I like to have fresh Thai chili peppers on hand (Prik Chee Fah). These flavorful peppers are about 2-4 inches long (not the tiny, extremely hot bird’e eye chilies, also referred to as Thai chili). They add a bit of heat and a vibrant dose of color to any dish. If you don’t want the heat, remove the membranes and seeds before chopping. Look for Thai chili peppers in Asian grocery stores. You can also substitute Serrano chili.
Ingredients
- 1 small onion
- 3 fresh red Thai chilies (prik chee fah)
- 4 garlic cloves
- 5 stems baby broccoli
- 1 handful snow peas
- 1 medium tomato
- 1-1/3 c leftover brown rice
- coconut oil or other cooking oil
- 1 teaspoon raw coconut aminos (or gluten-free tamari)
- Thai basil (for garnishing)
Instructions
- Chop the onion and set aside.
- Finely mince the chilies and set aside. If you'd like it less spicy you can remove the membranes and seeds before mincing.
- Finely mince the garlic and set aside.
- Chop the baby broccoli into 2-3 inch long pieces and separate the stems from the florets.
- Remove the strings from the snow peas and set aside.
- Chop the tomato and set aside.
- Julienne the Thai basil and set aside.
- Heat a frying pan or wok to medium and melt a little coconut oil in it. Add the chopped onion and stir fry for several minutes.
- Add the minced chili and stir fry for a minute or two.
- Add the minced garlic and stir fry for a minute or two.
- Add the baby broccoli stems and stir fry for a couple minutes. Add the baby broccoli florets and stir fry for a couple minutes.
- Add the snow peas and stir fry for a couple minutes.
- Add the leftover brown rice and stir to combine. Add a teaspoon of coconut aminos and a little more oil if necessary. Stir fry for a couple minutes.
- Add the chopped tomato and gently stir fry for a minute or two until the tomatoes are warmed. Check the seasoning and add a little more coconut aminos if necessary.

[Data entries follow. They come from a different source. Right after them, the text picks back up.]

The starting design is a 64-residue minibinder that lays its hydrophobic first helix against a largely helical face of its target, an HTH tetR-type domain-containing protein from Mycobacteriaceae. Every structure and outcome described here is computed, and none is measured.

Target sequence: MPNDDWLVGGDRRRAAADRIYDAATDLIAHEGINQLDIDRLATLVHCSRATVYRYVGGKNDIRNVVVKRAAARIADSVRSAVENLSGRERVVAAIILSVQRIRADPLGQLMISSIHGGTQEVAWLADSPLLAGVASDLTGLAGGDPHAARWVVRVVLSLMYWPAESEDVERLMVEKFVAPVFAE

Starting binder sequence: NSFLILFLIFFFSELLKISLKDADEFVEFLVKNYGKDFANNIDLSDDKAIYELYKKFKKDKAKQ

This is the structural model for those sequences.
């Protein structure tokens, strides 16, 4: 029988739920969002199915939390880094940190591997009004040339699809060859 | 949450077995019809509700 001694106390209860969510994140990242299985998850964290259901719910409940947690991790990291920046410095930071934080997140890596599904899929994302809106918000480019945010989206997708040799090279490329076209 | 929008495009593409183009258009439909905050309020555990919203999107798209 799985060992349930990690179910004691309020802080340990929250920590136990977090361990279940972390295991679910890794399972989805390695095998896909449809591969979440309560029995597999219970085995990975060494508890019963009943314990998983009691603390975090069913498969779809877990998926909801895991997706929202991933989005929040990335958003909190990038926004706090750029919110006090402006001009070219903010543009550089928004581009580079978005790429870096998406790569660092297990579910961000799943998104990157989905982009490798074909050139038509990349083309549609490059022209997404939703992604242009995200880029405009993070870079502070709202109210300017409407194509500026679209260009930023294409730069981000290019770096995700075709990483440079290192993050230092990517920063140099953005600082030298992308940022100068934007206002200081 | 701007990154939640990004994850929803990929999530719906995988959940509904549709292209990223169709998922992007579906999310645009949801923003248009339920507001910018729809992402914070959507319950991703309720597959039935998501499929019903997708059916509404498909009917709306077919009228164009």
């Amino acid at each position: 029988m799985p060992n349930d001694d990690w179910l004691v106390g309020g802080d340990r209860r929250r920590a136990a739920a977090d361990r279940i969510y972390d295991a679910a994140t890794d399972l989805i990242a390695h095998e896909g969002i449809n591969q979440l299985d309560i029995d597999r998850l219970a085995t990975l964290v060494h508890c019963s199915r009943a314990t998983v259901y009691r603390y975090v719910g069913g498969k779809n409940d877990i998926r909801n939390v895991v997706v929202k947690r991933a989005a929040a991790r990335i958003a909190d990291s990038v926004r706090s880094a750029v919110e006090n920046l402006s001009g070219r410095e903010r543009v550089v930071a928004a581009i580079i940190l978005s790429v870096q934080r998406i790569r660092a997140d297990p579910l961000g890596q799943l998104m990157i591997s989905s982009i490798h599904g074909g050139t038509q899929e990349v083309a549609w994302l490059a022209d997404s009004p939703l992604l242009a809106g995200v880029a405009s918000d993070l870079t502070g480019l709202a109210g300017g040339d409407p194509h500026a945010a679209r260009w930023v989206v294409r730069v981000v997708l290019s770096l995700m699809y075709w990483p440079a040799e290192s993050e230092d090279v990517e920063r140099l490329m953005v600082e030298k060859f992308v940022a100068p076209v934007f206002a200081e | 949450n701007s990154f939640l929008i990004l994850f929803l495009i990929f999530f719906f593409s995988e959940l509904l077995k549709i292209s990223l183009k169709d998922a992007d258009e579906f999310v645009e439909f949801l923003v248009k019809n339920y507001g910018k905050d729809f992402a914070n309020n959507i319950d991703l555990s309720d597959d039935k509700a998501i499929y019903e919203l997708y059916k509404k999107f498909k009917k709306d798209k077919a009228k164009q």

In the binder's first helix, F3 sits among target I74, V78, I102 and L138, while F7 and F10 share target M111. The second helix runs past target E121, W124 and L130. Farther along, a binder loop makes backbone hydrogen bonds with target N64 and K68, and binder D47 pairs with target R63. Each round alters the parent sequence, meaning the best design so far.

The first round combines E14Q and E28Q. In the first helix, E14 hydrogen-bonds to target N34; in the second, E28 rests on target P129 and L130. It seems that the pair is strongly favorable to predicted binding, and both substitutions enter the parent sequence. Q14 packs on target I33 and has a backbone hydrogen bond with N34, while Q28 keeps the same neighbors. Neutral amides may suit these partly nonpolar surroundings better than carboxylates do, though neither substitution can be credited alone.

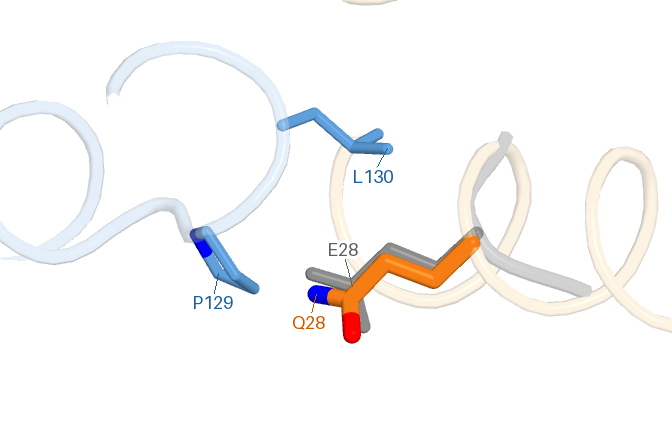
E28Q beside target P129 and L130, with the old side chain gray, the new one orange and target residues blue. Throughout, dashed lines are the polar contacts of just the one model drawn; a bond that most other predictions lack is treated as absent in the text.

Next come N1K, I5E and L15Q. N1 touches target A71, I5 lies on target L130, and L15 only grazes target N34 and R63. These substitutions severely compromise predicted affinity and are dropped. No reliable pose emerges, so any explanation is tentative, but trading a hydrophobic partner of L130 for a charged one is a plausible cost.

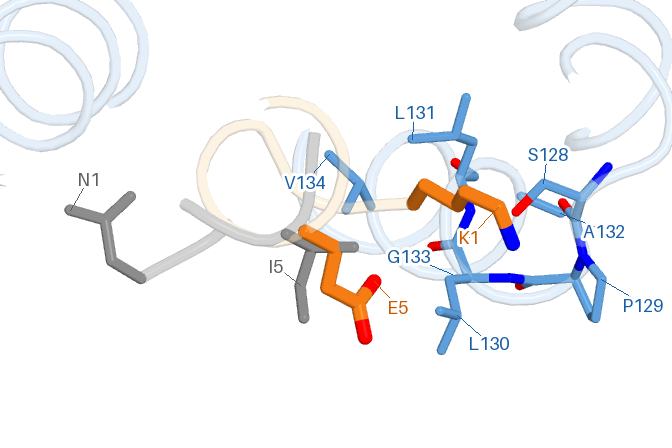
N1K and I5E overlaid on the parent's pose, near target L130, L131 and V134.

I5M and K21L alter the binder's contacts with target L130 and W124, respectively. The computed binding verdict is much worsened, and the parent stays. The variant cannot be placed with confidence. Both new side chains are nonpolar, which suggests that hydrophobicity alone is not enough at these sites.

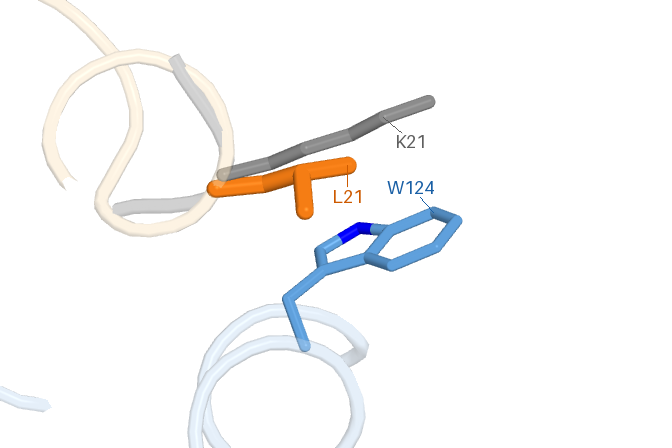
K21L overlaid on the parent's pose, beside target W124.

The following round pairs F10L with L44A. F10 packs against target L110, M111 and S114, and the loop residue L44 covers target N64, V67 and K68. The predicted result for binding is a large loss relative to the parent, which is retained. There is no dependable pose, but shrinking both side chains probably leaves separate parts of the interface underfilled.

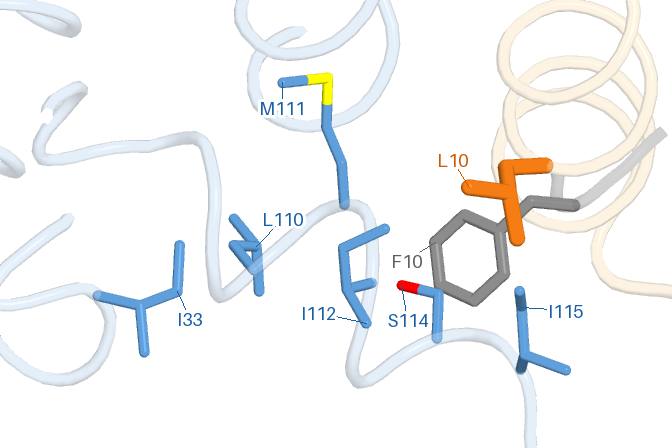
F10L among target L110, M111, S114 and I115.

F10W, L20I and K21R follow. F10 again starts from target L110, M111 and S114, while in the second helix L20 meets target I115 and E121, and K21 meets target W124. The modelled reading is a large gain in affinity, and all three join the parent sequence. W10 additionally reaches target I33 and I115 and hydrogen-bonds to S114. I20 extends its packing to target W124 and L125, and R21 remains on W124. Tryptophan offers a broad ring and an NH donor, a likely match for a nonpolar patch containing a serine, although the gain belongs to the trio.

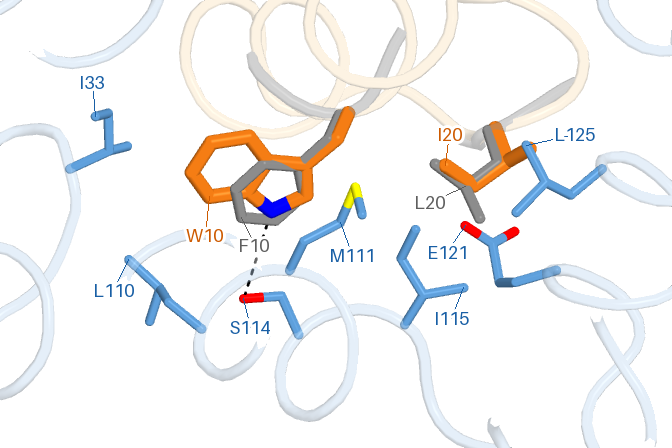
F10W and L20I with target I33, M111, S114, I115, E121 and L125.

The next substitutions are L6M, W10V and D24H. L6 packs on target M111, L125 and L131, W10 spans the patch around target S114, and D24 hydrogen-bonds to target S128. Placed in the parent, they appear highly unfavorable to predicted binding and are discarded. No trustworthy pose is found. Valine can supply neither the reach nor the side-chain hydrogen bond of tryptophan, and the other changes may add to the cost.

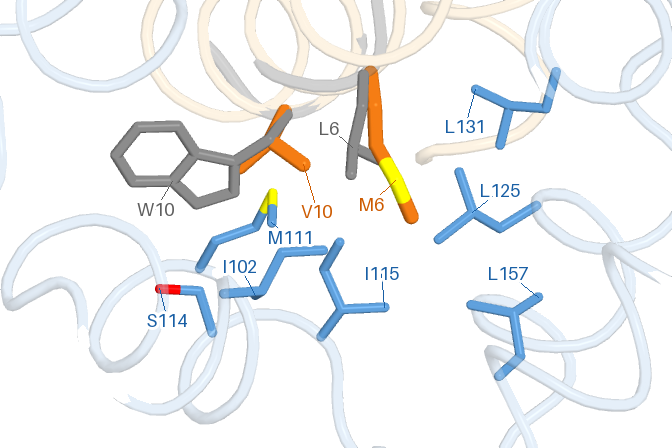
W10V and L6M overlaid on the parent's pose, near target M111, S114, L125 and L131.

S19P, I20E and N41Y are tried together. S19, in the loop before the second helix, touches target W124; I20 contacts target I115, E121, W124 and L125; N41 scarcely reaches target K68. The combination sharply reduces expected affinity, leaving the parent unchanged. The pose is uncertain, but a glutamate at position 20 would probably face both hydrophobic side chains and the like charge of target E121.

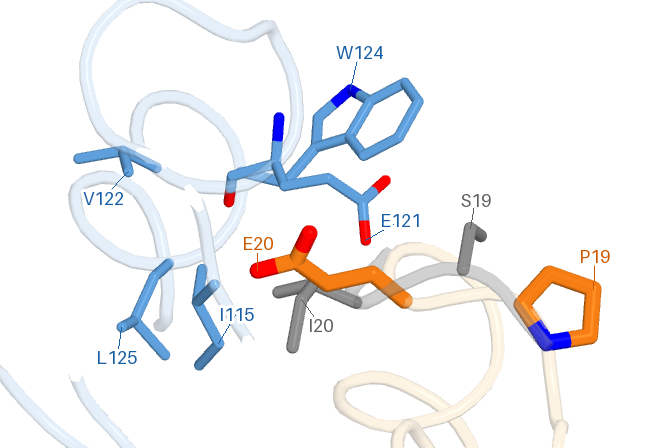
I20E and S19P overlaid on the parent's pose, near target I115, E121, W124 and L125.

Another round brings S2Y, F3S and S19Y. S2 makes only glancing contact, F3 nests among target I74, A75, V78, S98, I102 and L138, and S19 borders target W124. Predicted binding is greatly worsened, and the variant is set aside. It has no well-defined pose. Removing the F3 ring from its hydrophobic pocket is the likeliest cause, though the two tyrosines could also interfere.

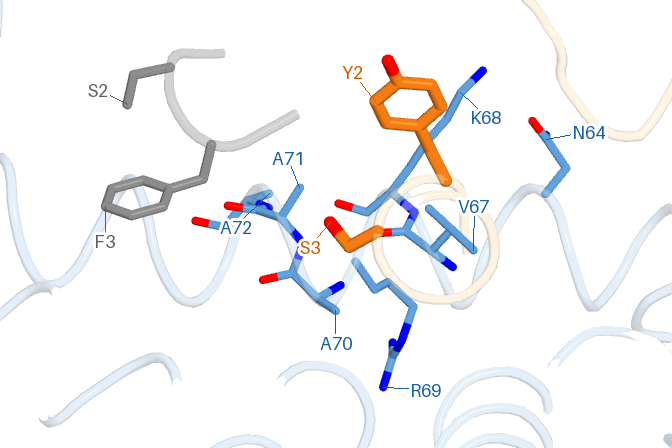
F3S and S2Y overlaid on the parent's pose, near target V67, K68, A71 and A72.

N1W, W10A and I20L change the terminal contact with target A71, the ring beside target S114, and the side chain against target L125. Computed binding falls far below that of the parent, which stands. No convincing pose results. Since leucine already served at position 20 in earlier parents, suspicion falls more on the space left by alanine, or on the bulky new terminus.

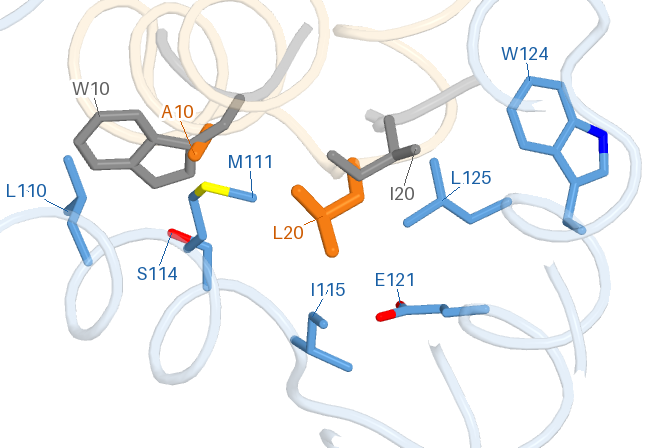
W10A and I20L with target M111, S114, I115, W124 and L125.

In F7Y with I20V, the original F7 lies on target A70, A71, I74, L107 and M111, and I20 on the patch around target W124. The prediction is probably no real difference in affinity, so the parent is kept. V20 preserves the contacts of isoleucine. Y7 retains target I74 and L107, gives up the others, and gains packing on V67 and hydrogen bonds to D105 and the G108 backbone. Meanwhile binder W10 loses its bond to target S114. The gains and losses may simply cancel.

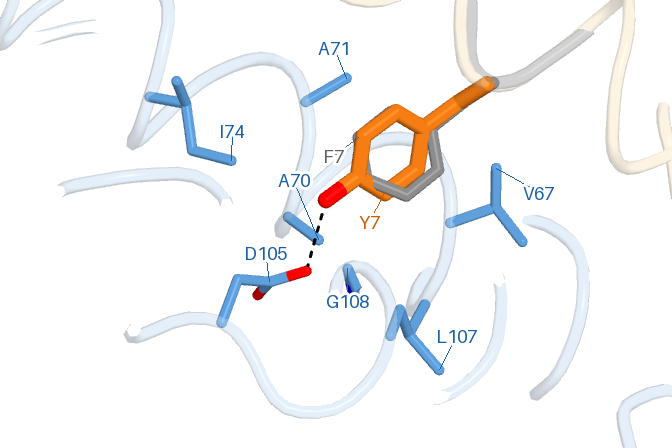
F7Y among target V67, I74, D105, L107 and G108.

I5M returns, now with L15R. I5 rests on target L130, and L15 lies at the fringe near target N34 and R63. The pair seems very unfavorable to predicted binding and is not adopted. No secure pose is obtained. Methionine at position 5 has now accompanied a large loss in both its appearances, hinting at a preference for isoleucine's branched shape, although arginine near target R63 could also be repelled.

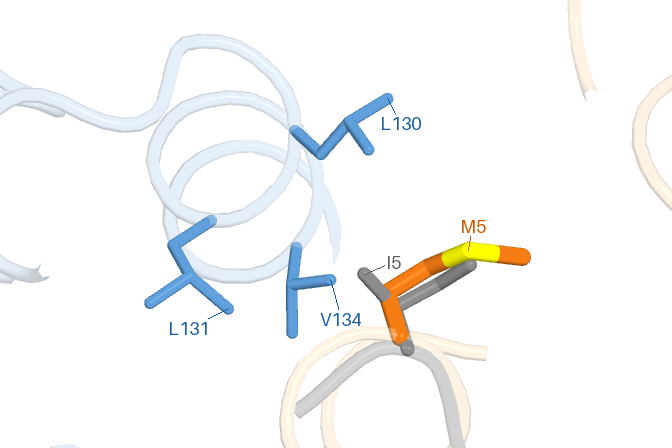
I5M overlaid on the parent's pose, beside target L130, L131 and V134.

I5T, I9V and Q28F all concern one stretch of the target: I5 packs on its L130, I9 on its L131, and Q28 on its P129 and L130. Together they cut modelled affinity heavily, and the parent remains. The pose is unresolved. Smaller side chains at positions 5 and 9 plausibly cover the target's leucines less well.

- Garnish with the julienned Thai basil.
- Enjoy!








Feel free to adjust this recipe to fit your tastes and what’s in your refrigerator on any given day. You may want a bit more rice than I used. I was surprised to find that 1-1/3 cups of cooked rice was all I had on hand today. Two cups would make a more usual proportion of rice to vegetables and would serve more people as well. Of course, you would then also need to adjust the seasonings. I enjoyed the generous proportion of vegetables to rice, so I decided to share it with you exactly how I made it. Cooking, unedited.